Their research, published in the International Journal of Cardiology could lead to the development of new drugs to treat the problem.
Dr Paolo Tammaro, who led the team, said: “Heart attacks happen when the blood supply to the heart is reduced by the narrowing or blocking of the coronary artery – the vessel that supplies the heart with oxygen and nutrients. Often this is due to fatty deposits which narrow the vessel. However, in some people with perfectly clean arteries, the vessel suddenly constricts shutting off the blood supply. We have discovered that this process, known as vasospasm, can be associated with a rare variant of a particular gene.”
Dr Enzo Emanuele, from the University of Pavia, who screened the patients, said: “We knew that this type of heart attack occurs in about 6% of patients and that many of them have a genetic predisposition, but we did not know the gene responsible. Now that it is identified it will be possible to predict who is at risk and to treat them accordingly.”

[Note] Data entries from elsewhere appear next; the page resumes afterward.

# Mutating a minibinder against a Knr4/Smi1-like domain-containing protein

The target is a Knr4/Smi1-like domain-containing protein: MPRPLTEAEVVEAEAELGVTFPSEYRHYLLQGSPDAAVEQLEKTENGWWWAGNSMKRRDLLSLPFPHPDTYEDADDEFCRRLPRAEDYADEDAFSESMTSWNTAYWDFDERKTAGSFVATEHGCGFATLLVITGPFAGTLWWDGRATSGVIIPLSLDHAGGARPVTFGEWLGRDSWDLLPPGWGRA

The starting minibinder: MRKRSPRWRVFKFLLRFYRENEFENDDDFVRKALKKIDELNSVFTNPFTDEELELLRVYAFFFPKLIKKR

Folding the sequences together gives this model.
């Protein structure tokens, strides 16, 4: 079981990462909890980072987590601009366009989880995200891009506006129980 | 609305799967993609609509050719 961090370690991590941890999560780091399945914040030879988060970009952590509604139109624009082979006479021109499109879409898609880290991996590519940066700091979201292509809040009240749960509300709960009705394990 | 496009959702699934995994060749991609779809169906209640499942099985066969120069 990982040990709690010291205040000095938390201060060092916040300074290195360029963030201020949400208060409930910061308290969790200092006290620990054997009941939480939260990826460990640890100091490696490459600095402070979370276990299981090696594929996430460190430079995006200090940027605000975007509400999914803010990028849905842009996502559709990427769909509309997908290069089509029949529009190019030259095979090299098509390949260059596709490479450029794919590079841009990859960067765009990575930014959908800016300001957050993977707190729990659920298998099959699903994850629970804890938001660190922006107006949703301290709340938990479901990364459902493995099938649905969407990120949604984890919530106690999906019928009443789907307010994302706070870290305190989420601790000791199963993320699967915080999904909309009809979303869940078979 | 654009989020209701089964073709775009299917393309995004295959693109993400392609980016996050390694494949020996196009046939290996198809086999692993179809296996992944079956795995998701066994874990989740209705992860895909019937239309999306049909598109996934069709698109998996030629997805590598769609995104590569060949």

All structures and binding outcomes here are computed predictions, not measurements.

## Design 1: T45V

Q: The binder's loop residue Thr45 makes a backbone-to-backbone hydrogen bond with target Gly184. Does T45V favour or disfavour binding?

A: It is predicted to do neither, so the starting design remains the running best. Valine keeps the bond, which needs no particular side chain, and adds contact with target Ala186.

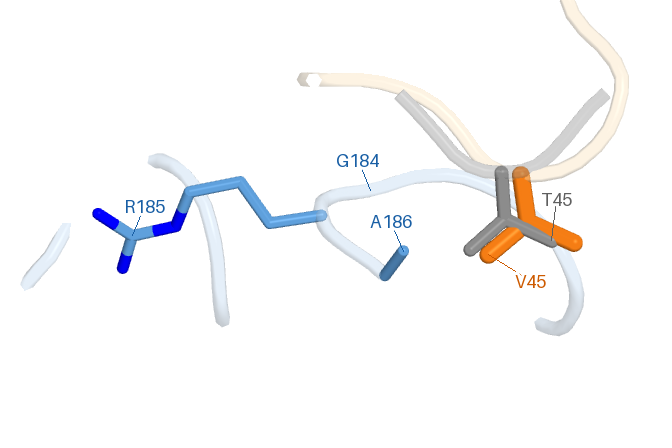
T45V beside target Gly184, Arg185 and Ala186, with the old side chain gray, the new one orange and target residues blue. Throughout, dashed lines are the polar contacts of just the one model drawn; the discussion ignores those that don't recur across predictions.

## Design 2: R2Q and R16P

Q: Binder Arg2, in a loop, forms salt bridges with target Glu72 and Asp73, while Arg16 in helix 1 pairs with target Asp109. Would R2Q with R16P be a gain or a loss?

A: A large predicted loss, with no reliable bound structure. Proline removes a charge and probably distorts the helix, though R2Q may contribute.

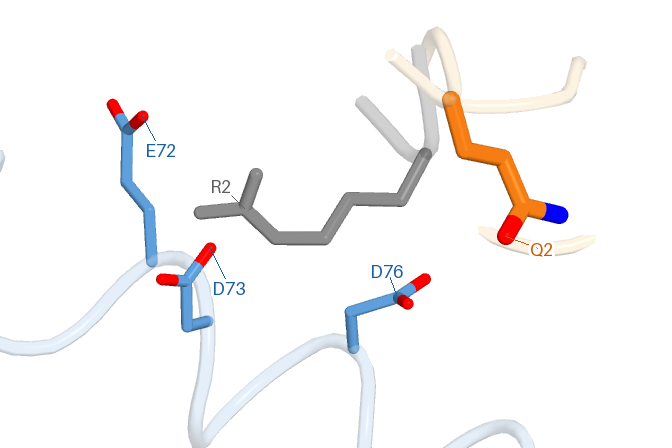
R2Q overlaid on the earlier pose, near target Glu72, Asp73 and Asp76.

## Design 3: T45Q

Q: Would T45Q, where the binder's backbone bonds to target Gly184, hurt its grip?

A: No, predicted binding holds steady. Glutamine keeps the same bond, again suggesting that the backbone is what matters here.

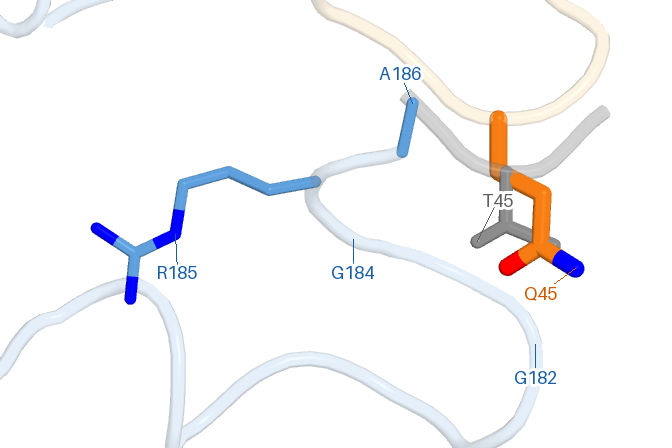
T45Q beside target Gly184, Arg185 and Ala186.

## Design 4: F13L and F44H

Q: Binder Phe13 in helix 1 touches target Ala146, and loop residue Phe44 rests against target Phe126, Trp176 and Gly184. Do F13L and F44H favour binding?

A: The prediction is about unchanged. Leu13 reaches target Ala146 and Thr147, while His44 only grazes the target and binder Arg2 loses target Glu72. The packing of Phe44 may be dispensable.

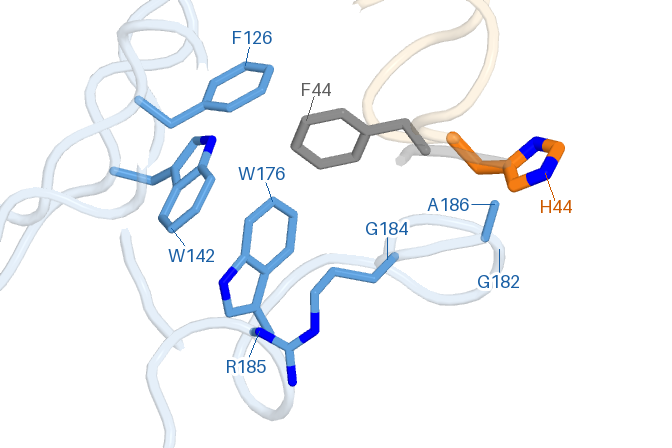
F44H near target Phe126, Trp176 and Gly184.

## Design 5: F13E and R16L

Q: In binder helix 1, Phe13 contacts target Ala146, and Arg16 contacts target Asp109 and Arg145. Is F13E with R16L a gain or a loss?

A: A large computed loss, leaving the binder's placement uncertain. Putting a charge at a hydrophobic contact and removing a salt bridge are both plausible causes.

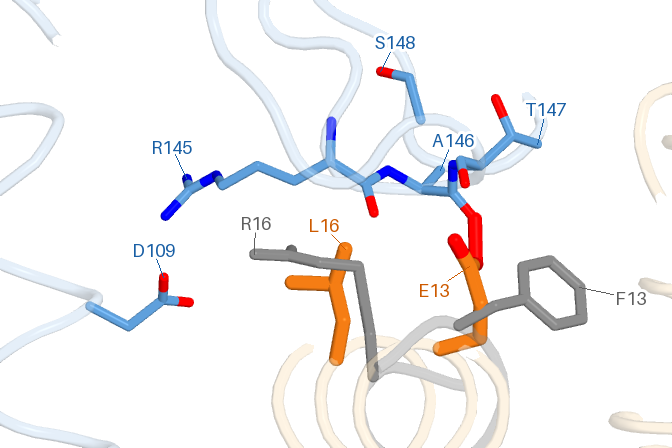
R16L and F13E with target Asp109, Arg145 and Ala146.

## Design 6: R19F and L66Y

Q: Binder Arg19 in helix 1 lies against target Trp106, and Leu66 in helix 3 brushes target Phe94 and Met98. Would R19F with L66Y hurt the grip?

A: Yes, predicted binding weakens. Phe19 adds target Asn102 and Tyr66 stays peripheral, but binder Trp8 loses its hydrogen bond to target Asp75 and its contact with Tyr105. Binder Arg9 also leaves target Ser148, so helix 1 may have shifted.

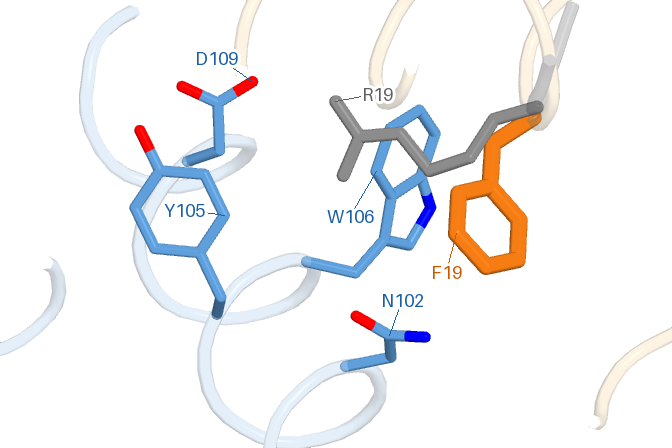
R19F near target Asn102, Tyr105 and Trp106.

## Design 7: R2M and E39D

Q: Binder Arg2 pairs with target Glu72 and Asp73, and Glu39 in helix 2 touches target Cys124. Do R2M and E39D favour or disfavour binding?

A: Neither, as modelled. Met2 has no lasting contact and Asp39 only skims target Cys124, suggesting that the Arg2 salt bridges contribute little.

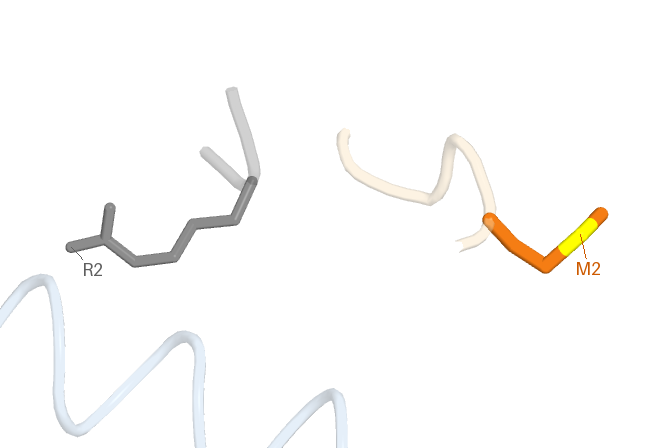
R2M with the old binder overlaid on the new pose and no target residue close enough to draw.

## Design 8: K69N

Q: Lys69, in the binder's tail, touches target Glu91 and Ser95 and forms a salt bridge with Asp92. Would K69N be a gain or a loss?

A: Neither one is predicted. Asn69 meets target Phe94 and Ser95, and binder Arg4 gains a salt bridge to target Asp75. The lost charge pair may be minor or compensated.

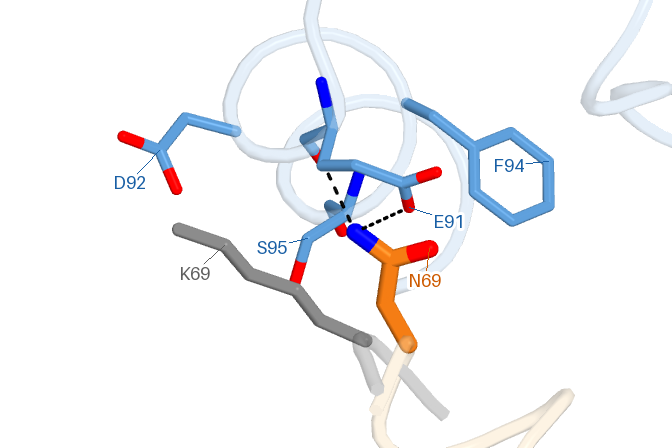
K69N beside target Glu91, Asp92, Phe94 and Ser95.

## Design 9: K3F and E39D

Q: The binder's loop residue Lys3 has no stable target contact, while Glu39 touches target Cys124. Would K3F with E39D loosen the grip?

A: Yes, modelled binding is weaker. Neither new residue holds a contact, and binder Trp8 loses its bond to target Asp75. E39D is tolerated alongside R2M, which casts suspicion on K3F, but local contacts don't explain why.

The gene identified by the team encodes a protein termed KATP channel. This protein forms microscopic gated pores that allow potassium ions to move into and out of the cells, in this way giving rise to electrical impulses.
Dr Tammaro and research scientist Keith Smith, both based at the Faculty of Life Sciences at The University of Manchester, added: “These channels are abundant in the cells forming the wall of coronary arteries, and the electrical impulses they generate govern this artery’s diameter. Due to the mutation we have identified, the KATP channel in the coronary artery can no longer fulfill this delicate process.”
The team, whose work was supported by the BBSRC (Biotechnology and Biological Sciences Research Council), now plans to approach pharmaceutical companies with their findings, aiming to design novel drugs that could interact with this new target.